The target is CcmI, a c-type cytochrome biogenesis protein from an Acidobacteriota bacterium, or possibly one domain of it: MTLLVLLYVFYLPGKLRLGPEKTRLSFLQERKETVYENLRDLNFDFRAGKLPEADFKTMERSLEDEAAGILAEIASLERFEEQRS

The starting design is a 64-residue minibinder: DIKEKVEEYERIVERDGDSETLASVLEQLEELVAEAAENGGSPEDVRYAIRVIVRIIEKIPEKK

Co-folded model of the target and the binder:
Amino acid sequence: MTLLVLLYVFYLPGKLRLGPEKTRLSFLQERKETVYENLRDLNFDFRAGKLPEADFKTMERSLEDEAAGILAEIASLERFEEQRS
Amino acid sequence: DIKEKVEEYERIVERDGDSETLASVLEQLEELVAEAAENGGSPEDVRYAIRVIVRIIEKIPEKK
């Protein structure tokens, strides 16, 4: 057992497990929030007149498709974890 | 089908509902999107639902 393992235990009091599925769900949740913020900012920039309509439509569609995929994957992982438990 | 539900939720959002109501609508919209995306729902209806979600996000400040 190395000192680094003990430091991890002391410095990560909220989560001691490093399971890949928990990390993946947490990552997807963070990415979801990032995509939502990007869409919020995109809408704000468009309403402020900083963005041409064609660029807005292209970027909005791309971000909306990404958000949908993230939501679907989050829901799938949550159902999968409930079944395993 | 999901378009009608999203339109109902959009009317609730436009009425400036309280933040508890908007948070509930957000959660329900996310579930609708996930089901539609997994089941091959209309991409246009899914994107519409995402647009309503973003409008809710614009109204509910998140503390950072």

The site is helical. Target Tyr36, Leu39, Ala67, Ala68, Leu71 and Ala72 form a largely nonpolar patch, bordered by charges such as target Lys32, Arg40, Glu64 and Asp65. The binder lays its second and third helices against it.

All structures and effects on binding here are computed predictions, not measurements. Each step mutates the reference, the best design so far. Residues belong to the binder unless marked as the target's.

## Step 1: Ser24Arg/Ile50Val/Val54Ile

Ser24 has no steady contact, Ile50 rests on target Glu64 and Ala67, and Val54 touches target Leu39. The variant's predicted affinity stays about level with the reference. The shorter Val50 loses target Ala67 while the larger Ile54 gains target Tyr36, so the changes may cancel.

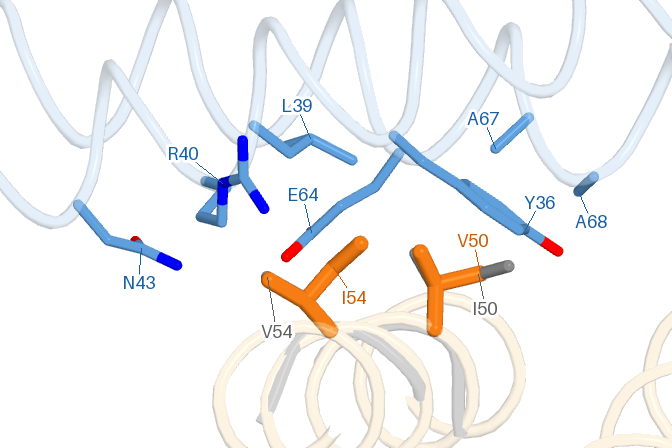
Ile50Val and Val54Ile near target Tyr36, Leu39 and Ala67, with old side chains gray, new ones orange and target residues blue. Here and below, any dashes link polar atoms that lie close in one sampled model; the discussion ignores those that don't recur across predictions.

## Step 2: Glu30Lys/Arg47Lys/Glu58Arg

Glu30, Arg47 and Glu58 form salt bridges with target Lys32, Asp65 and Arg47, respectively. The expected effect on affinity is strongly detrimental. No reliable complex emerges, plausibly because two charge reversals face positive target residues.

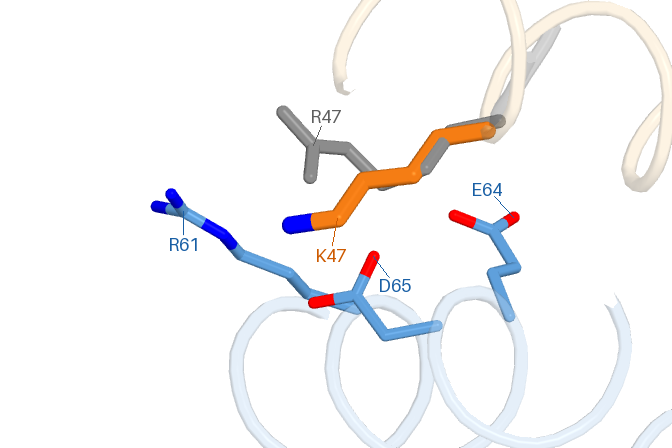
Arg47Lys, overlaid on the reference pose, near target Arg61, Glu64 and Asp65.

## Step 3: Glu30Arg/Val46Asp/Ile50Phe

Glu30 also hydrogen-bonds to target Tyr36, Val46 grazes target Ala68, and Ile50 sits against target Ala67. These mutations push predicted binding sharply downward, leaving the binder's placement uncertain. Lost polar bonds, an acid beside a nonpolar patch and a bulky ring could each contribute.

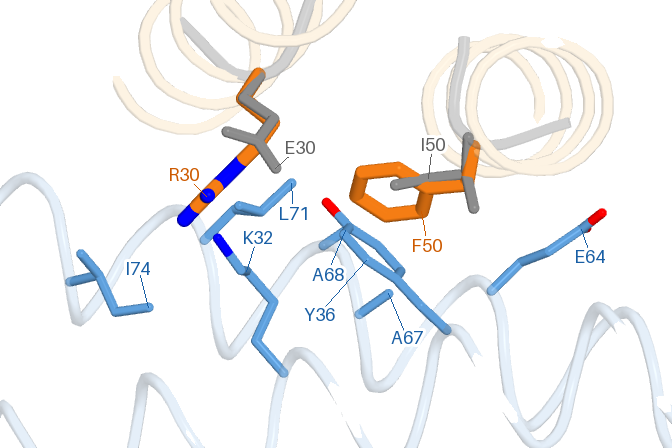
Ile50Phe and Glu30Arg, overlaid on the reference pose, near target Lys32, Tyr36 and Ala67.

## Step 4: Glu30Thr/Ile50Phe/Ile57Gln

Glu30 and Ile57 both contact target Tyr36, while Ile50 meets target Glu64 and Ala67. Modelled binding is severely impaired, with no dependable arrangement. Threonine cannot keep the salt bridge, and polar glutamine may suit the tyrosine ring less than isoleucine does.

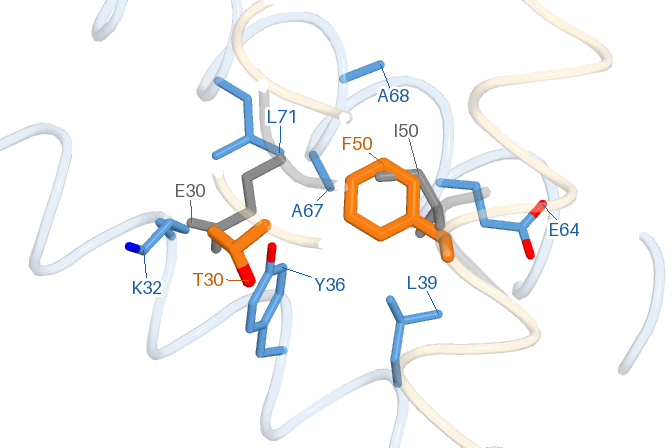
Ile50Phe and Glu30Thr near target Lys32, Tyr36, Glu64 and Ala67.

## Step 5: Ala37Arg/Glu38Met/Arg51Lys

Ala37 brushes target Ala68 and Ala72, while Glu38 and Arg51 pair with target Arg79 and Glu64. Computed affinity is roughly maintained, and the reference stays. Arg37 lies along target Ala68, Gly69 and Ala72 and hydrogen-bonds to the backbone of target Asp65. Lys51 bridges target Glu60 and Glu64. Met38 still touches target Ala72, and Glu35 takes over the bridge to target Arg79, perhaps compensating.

### Activity
Show every line in the entries where the string "bridges" occurs.

### Task answer
Glu30, Arg47 and Glu58 form salt bridges with target Lys32, Asp65 and Arg47, respectively. The expected effect on affinity is strongly detrimental. No reliable complex emerges, plausibly because two charge reversals face positive target residues.
Ala37 brushes target Ala68 and Ala72, while Glu38 and Arg51 pair with target Arg79 and Glu64. Computed affinity is roughly maintained, and the reference stays. Arg37 lies along target Ala68, Gly69 and Ala72 and hydrogen-bonds to the backbone of target Asp65. Lys51 bridges target Glu60 and Glu64. Met38 still touches target Ala72, and Glu35 takes over the bridge to target Arg79, perhaps compensating.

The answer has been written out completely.